Bühne frei für die erste Podiumsdiskussion. Die Teilnehmer sind Dirk Martens, Geschäftsführer von House of Research, Antonius Klees, Geschäftsführer von active value, Peter Giesecke, Geschäftsführer von Pocketbrain.de, Dr. Stefan Volck von der Deutschen Telekom und Rainer Grobbel von Lycos Europe.

Dr. Stefan Volck hält das Timing für wichtig: “Es gab schon in der ersten Dotcom-Phase viele gute Ideen, die aber leider gefloppt sind, und die jetzt wieder auftauchen. Der Kleinanzeigenmarkt ist zusammengebrochen und neue Werbeformen und Kooperationsmodelle entstehen. Vieles davon ist Trial and Error, muss erprobt werden und geht vielleicht schief.”

Peter Giesecke nennt die Vorteile, Nur-Web-Inhalte im Web einzuführen: “Man kann auf das Vertriebsnetz verzichten, man kann mit deutlich weniger Aufwand innovative Ideen publizieren ohne auf Bahnhofskioske angewiesen zu sein.”

Rainer Grobbel sieht immer noch eine Trennung zwischen Profi- und Amateurangeboten und Antonius Klees findet diese Trennung gar nicht so schlecht: “Web 2.0 heißt nicht immer User-Generated Content. Die Nutzer schreiben gar nicht so viel, wie man sich das immer vorstellt. Als Marke will ich unter Umständen auch gar nicht, dass jeder etwas dazu reinschreibt. Gute Inhalte müssen von Profis gemacht werden.”

2 Kommentare to “Ist eine Trennung zwischen Profi- und Amateurcontent gewollt?”

  1. Alexx sagt:

    “Gute Inhalte müssen von Profis gemacht werden.”
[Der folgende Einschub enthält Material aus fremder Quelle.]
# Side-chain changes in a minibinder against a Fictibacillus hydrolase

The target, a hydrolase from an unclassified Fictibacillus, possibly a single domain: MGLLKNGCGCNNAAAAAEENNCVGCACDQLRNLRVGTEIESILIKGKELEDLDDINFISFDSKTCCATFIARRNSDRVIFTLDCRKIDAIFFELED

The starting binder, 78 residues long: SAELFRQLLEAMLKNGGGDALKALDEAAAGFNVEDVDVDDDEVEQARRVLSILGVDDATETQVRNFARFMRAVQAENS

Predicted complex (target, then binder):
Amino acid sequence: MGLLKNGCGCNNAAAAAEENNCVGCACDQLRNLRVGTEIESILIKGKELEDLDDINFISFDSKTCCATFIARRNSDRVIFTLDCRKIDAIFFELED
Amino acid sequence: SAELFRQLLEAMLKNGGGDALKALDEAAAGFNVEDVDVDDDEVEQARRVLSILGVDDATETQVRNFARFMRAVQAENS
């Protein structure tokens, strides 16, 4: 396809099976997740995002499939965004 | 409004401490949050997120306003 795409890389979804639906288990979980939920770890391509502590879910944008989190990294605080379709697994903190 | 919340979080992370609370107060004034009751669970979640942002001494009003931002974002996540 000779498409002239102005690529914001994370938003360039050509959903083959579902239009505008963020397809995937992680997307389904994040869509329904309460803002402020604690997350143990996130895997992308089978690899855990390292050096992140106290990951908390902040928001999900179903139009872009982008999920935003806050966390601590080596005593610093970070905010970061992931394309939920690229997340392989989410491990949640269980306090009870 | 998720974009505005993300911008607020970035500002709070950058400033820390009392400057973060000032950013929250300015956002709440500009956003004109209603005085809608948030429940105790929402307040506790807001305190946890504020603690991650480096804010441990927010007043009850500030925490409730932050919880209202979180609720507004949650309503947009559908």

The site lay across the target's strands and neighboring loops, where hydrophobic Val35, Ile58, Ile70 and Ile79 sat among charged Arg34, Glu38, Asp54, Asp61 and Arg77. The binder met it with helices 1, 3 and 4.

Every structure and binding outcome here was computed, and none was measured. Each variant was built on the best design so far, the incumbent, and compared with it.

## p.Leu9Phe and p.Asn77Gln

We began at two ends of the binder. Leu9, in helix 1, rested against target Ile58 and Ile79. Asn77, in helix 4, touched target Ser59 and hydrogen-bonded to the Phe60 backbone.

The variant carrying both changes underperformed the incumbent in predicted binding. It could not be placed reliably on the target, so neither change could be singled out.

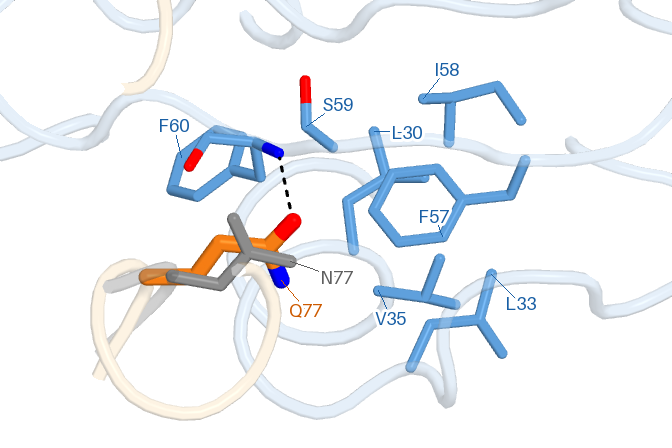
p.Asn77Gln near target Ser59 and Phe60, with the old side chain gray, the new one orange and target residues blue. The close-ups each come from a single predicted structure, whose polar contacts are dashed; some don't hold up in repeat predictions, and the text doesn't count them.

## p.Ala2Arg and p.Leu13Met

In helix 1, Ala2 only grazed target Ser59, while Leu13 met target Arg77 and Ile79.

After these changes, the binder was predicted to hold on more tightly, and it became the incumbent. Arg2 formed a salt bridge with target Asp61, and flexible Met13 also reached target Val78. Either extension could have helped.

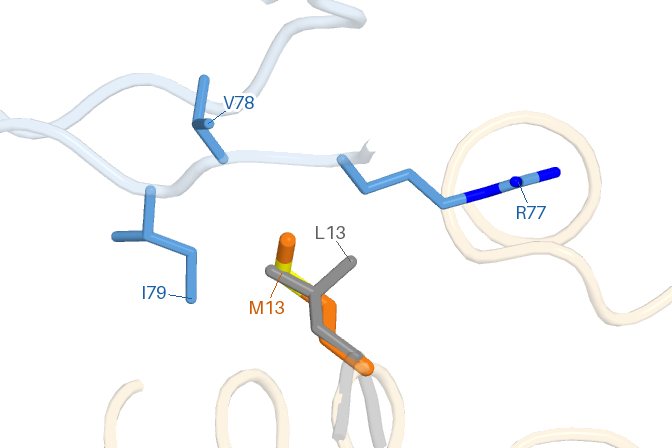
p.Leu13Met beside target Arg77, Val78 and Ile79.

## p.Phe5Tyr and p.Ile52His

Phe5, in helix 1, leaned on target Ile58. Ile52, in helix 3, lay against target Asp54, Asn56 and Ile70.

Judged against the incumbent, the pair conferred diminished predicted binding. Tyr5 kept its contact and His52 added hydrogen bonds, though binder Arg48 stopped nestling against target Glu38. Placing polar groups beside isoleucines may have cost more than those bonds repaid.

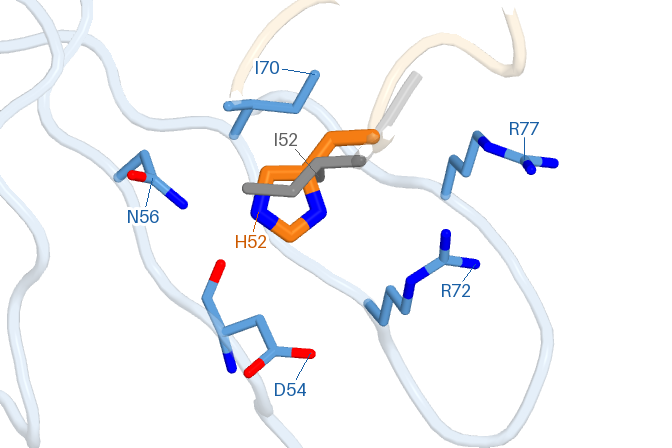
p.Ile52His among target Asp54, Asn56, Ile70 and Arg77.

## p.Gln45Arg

    Frage: Wer entscheidet denn ob der Content gut oder schlecht ist? Wer entscheidet zwischen Profi und “Amateur”?

  2. FRESH INFO +++ sagt:

    Sorry Alexx. Hab deinen Kommentar ein wenig zu spät gesehen, als die Diskussion schon bei einem anderen Thema war. Ich hab mir die Frage aber notiert und werd sie gleich an die Moderatoren weiterreichen, weil sie auch ganz gut zur zweiten Podiumsdiskussion passt.